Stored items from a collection

============

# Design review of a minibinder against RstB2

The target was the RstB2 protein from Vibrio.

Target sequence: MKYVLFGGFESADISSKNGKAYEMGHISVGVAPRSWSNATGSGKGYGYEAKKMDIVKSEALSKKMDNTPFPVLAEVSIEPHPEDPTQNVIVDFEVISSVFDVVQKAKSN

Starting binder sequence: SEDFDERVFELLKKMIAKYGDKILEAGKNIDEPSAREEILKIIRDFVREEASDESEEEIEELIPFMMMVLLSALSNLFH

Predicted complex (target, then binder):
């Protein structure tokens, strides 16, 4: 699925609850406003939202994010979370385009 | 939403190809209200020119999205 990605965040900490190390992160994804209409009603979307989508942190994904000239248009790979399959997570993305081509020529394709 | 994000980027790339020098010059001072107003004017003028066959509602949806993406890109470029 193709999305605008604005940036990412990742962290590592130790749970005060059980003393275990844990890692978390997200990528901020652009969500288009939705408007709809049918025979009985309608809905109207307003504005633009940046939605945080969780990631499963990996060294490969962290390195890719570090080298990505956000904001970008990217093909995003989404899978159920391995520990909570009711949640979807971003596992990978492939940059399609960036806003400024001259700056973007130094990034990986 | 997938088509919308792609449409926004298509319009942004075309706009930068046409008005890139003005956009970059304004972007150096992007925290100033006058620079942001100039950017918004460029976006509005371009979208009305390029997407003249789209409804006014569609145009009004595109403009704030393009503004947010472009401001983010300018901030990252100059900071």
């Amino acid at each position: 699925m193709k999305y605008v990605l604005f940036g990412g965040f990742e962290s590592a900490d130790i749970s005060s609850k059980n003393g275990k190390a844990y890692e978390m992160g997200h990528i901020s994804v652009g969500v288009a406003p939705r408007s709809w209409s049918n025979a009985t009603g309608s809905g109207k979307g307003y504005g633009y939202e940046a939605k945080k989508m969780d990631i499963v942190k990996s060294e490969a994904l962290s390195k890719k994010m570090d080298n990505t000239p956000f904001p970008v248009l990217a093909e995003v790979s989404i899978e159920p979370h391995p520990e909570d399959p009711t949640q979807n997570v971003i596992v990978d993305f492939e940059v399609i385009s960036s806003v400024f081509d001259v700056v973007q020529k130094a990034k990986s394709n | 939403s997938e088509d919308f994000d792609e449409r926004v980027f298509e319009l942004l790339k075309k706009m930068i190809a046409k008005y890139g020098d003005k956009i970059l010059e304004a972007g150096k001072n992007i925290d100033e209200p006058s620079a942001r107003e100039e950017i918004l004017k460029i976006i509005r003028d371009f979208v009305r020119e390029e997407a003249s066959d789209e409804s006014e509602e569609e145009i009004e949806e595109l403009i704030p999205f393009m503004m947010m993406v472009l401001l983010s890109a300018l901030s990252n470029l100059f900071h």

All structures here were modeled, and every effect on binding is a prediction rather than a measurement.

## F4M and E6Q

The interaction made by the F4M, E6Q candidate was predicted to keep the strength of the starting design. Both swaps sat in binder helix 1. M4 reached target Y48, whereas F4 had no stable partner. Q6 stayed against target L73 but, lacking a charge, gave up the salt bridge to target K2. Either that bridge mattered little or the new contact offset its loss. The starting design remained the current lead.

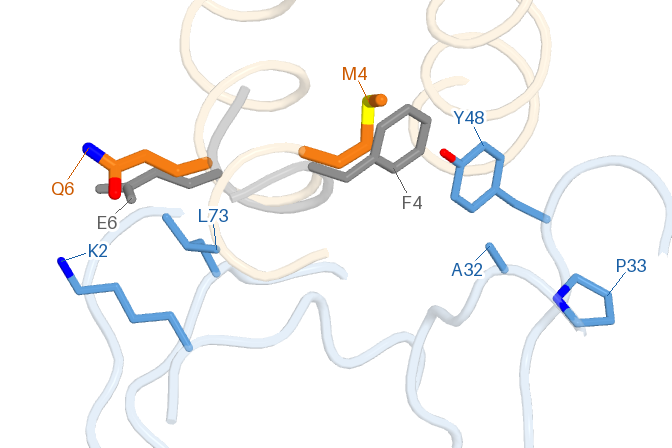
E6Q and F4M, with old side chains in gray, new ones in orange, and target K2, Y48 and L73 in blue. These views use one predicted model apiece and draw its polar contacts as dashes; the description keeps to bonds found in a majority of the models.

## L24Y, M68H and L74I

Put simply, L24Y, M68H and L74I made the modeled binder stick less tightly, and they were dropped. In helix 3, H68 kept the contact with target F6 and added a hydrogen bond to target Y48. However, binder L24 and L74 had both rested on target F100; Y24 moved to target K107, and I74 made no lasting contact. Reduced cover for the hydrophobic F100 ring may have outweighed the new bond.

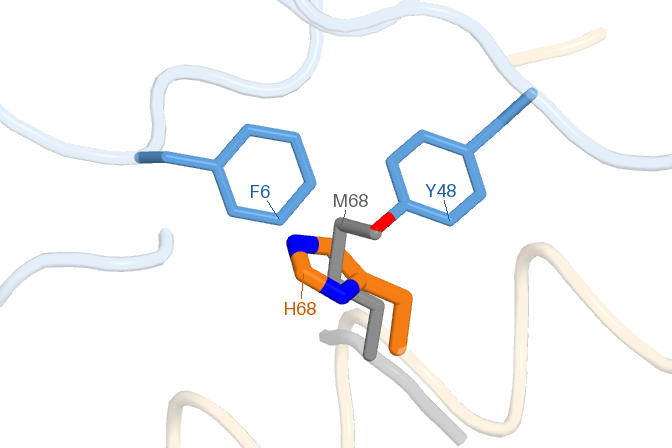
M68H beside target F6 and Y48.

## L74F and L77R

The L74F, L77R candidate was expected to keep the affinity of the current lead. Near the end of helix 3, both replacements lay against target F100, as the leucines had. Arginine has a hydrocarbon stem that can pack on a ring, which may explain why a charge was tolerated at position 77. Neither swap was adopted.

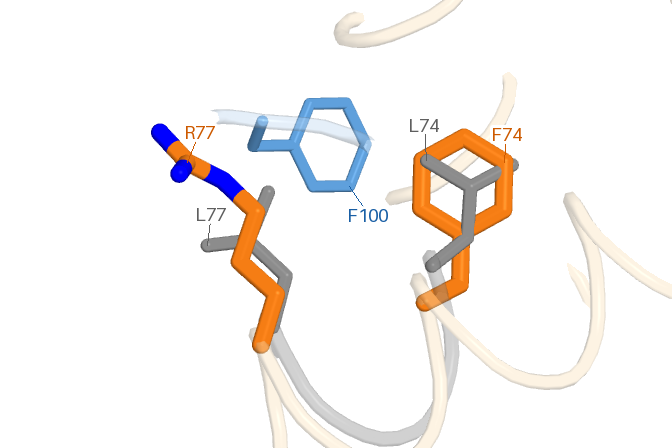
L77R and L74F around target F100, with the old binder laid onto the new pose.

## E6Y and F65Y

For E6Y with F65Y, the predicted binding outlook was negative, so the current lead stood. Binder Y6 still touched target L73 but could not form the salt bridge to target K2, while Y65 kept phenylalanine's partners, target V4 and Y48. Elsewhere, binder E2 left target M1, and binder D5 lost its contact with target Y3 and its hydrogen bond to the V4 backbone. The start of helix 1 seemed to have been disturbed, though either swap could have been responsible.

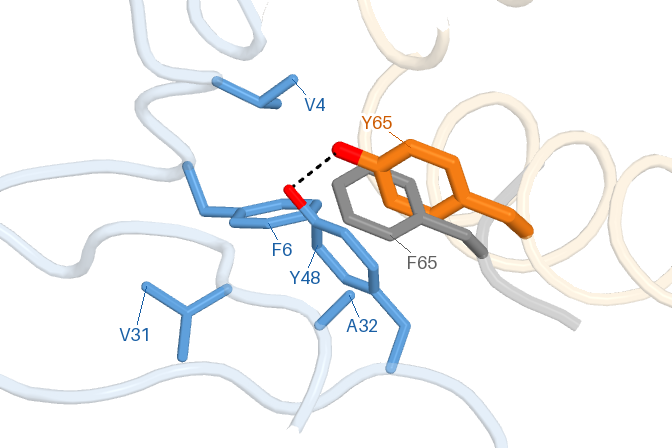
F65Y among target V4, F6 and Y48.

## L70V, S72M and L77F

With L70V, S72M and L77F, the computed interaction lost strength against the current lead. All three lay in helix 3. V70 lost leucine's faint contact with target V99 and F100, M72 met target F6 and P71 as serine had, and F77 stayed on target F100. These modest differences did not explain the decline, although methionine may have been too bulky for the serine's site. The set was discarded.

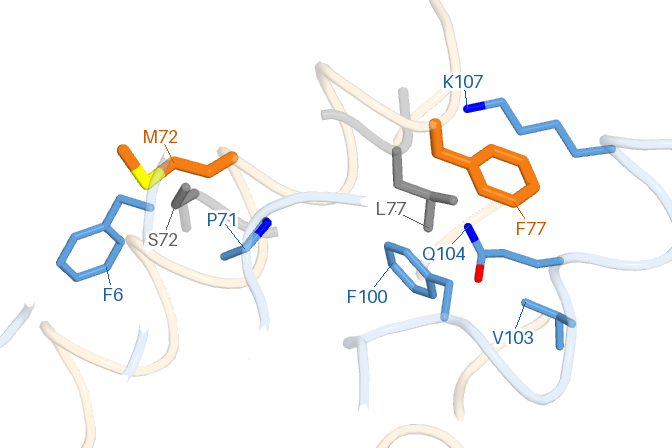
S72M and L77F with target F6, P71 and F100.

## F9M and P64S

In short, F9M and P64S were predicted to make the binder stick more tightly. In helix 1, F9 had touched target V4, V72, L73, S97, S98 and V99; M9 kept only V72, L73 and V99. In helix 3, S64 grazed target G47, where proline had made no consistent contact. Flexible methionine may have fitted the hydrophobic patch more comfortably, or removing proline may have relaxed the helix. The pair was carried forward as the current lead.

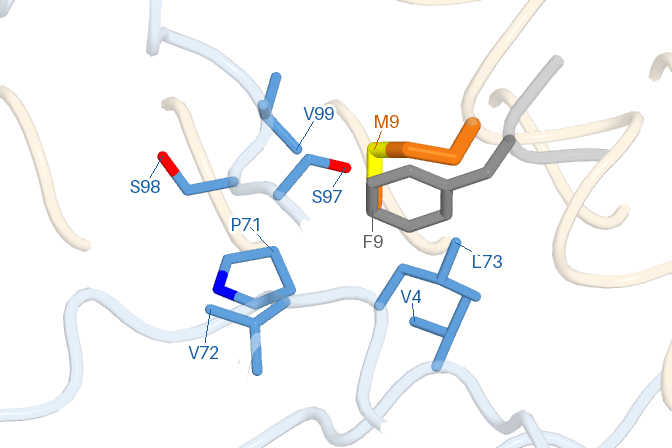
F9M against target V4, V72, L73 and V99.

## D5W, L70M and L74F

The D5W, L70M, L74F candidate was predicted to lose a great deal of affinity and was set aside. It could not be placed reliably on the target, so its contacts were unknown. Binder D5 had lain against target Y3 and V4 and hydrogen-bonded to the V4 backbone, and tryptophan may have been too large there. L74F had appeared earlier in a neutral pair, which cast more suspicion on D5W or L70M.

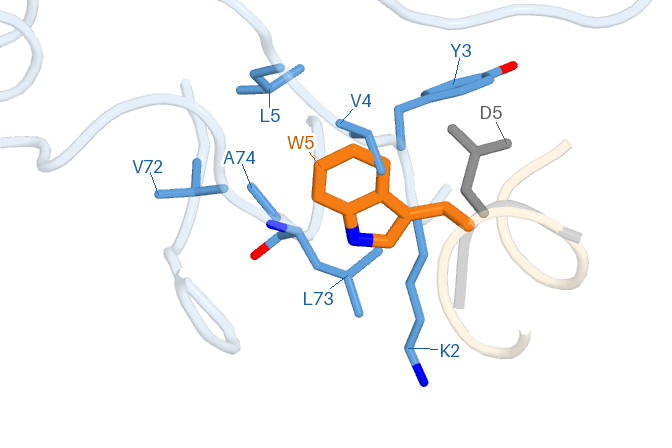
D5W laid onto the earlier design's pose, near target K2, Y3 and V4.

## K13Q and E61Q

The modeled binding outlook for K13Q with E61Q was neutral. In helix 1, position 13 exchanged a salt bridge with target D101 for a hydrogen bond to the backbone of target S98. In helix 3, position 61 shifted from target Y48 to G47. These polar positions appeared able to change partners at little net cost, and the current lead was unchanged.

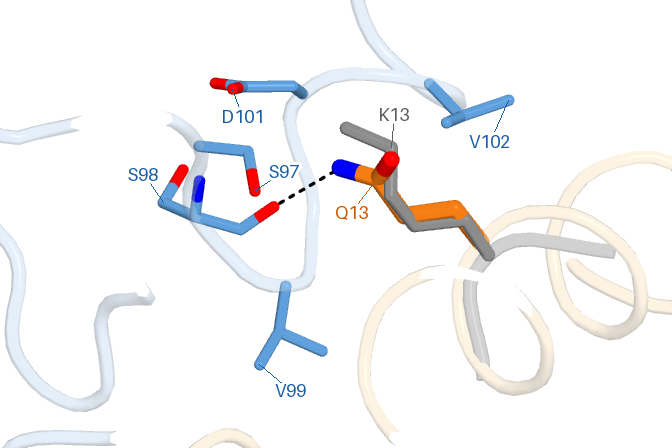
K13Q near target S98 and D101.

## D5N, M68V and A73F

============

▶ [PROBLEM STATEMENT] Gather and copy every line of the data in which the string "onto" is found.

▶ [THE ANSWER]
L77R and L74F around target F100, with the old binder laid onto the new pose.
D5W laid onto the earlier design's pose, near target K2, Y3 and V4.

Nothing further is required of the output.